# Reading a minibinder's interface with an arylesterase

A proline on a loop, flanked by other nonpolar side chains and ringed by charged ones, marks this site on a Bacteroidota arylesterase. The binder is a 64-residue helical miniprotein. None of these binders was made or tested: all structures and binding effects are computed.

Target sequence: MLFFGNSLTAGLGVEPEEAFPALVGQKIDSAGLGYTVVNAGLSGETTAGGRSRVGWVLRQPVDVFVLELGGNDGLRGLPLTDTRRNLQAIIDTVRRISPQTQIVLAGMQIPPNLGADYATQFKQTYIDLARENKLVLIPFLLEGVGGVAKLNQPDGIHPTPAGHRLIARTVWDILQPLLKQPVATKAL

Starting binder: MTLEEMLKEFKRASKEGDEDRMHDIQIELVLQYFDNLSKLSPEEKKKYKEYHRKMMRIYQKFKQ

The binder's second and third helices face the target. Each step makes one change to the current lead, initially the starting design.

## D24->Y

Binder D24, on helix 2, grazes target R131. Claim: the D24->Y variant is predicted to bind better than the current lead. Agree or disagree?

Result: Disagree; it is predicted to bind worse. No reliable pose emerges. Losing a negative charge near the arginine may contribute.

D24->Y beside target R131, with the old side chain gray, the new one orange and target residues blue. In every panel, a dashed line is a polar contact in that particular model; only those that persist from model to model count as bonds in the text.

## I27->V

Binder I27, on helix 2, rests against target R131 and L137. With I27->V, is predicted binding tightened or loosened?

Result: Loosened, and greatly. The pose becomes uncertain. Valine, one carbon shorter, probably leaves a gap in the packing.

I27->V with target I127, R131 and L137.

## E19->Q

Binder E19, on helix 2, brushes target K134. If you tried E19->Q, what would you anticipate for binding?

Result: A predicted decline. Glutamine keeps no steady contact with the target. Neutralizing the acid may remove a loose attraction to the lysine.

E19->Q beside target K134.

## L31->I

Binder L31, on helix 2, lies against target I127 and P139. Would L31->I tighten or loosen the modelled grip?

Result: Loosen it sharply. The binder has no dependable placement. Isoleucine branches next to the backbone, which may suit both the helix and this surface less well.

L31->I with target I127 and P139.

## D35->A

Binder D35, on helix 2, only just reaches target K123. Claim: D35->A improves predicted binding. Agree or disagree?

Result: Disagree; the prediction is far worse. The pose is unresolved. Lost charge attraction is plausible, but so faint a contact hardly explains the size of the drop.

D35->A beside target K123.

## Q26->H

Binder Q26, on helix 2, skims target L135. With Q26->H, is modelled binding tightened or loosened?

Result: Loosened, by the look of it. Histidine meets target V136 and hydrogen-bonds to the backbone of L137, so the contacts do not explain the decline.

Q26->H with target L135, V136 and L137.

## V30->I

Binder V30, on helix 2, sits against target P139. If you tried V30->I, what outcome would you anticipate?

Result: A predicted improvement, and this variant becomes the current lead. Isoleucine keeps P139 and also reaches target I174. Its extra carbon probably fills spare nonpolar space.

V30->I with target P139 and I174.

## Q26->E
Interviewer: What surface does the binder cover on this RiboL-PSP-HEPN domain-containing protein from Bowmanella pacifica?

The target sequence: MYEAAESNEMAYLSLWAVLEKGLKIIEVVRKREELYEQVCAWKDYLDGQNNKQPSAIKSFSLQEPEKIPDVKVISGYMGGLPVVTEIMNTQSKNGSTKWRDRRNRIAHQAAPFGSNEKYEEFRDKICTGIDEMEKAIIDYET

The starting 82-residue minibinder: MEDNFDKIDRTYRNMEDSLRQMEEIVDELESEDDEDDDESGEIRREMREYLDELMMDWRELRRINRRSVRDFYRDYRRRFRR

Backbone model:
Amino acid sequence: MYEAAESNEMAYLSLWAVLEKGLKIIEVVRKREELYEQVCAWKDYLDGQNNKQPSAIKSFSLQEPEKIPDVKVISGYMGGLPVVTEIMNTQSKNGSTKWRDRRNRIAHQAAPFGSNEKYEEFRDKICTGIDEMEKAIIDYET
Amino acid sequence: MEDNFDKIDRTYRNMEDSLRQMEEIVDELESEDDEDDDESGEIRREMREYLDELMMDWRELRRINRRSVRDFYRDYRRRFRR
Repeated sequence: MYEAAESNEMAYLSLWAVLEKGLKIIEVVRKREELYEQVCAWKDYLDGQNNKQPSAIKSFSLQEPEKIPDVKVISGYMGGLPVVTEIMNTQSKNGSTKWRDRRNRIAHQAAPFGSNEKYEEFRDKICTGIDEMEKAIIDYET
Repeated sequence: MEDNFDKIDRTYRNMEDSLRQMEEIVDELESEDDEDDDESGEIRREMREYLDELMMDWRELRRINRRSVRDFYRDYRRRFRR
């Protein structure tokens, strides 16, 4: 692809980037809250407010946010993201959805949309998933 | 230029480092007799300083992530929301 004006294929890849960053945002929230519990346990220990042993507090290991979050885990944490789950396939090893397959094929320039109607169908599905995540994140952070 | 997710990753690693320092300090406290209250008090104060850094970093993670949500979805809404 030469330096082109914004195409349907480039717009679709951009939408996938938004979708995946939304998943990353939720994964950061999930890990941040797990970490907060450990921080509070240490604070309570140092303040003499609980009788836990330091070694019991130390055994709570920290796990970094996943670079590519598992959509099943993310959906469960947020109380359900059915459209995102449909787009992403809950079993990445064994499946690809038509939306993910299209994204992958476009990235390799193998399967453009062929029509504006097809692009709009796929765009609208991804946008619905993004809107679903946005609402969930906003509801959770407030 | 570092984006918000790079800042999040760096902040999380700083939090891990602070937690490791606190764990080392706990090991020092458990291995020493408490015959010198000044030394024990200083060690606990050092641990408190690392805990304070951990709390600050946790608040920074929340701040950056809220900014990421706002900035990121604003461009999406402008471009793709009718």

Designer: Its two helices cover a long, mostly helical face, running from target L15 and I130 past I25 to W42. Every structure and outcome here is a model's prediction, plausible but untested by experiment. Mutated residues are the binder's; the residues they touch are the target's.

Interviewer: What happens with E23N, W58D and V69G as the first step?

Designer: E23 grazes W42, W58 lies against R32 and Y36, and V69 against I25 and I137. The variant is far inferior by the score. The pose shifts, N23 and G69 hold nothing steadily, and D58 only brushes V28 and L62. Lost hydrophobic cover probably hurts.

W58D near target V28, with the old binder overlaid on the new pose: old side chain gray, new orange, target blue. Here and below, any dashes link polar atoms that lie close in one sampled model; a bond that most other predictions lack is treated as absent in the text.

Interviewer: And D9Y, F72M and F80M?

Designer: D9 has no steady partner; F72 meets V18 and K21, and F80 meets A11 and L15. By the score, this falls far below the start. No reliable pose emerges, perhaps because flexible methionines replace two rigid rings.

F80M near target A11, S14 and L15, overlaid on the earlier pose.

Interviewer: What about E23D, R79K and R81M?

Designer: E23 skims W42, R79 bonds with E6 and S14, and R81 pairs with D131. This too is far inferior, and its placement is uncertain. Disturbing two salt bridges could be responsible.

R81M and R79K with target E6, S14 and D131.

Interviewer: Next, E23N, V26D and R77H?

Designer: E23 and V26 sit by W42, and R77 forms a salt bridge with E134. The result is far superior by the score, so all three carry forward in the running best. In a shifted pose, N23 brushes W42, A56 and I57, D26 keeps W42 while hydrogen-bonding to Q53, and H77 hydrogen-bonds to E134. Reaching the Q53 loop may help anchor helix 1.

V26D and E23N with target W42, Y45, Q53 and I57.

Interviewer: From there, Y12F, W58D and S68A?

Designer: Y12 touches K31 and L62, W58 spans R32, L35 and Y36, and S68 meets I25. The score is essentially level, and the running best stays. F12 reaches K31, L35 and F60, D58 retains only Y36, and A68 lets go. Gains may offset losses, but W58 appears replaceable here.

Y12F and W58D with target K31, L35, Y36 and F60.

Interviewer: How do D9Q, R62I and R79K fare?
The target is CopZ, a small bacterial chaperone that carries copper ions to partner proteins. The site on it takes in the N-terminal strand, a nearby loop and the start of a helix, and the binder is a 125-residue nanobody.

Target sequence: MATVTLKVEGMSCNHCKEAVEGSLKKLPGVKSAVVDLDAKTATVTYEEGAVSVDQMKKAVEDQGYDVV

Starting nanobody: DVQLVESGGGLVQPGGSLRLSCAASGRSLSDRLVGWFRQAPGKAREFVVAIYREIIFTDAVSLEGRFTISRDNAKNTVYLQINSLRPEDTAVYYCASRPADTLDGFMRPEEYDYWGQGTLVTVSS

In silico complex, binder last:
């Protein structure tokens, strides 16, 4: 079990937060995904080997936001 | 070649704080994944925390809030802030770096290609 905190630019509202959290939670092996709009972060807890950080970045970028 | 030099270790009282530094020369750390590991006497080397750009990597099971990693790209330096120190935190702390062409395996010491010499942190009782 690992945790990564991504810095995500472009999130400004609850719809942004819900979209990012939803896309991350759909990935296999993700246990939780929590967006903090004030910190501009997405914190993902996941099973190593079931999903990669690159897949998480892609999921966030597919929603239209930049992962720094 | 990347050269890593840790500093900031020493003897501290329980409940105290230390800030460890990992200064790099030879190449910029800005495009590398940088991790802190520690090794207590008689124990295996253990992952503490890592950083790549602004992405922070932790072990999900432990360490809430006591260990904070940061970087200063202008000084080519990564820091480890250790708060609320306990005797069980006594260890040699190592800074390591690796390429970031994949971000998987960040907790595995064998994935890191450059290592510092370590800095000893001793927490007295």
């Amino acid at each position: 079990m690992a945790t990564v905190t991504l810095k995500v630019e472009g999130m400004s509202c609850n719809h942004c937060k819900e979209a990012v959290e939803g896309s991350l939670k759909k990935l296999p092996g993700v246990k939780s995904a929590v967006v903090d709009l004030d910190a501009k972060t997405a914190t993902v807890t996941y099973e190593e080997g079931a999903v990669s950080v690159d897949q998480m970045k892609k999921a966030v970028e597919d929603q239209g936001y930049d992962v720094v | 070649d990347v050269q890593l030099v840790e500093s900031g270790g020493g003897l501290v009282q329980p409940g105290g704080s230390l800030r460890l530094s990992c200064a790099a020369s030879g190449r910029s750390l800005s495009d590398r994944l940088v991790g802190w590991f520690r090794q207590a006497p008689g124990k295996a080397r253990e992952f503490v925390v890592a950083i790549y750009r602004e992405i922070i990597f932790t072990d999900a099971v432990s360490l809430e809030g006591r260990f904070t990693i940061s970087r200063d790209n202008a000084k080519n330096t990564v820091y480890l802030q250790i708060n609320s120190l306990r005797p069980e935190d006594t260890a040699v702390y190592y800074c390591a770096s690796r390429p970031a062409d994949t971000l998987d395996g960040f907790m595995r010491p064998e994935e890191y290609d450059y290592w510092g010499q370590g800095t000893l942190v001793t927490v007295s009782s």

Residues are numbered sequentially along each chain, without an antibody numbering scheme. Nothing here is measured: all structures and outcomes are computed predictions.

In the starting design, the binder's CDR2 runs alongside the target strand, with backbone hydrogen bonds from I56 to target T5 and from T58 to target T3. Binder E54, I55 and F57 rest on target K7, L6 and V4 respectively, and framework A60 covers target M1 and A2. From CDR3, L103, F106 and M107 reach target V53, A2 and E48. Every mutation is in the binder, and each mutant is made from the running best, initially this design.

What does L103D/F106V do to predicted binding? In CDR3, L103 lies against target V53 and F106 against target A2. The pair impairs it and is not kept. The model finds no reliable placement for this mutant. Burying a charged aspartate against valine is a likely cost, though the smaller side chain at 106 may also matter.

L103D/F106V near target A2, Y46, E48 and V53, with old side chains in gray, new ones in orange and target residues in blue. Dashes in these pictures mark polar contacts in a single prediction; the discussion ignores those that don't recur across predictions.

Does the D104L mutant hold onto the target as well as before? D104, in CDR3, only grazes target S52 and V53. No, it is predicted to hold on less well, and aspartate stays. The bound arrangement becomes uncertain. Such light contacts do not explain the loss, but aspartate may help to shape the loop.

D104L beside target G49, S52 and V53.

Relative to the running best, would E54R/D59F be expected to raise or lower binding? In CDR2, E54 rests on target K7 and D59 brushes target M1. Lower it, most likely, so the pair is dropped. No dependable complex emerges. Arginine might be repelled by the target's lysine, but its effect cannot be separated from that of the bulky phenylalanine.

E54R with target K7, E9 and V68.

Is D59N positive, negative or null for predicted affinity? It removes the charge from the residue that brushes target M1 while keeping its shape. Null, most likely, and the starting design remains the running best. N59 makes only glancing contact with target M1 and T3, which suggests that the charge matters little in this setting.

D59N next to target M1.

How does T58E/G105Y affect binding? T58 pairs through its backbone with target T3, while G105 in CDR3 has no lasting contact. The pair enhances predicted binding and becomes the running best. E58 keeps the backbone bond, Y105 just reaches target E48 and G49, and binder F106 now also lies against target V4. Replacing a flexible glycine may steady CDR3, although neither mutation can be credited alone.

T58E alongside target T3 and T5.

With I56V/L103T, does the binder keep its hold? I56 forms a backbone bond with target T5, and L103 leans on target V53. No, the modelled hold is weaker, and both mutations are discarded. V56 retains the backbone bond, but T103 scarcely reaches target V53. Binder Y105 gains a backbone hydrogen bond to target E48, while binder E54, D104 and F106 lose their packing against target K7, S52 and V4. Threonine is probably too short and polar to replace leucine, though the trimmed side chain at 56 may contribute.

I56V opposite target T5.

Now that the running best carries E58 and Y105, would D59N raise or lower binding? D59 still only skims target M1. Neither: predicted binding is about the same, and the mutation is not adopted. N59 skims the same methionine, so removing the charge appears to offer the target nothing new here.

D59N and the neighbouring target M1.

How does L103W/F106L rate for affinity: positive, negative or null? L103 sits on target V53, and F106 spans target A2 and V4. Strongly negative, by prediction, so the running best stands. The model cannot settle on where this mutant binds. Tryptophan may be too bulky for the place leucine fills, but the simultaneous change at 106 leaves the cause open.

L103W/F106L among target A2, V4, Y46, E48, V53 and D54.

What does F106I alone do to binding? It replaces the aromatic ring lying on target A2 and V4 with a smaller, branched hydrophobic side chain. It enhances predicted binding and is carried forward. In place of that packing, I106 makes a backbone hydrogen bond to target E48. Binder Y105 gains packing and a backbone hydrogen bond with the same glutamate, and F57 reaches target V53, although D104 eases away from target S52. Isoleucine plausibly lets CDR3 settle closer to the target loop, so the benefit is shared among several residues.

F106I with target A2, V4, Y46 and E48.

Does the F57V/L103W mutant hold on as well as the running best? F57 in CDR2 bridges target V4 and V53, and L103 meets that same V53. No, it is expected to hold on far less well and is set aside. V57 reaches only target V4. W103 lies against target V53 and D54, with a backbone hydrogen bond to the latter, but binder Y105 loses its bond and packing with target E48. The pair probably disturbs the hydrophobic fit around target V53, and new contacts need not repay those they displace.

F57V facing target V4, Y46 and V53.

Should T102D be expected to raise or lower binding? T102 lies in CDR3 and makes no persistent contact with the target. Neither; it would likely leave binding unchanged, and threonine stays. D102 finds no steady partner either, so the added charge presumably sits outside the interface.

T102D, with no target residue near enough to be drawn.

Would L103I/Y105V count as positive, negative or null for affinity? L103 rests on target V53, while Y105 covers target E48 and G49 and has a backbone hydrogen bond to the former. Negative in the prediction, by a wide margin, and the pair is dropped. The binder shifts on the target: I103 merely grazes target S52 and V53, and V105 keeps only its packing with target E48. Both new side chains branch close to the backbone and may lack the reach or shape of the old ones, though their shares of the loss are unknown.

------------------------------------

**Work task:** Copy out each line of the entries that holds "count".

**Task answer:**
D24->Y beside target R131, with the old side chain gray, the new one orange and target residues blue. In every panel, a dashed line is a polar contact in that particular model; only those that persist from model to model count as bonds in the text.
Would L103I/Y105V count as positive, negative or null for affinity? L103 rests on target V53, while Y105 covers target E48 and G49 and has a backbone hydrogen bond to the former. Negative in the prediction, by a wide margin, and the pair is dropped. The binder shifts on the target: I103 merely grazes target S52 and V53, and V105 keeps only its packing with target E48. Both new side chains branch close to the backbone and may lack the reach or shape of the old ones, though their shares of the loss are unknown.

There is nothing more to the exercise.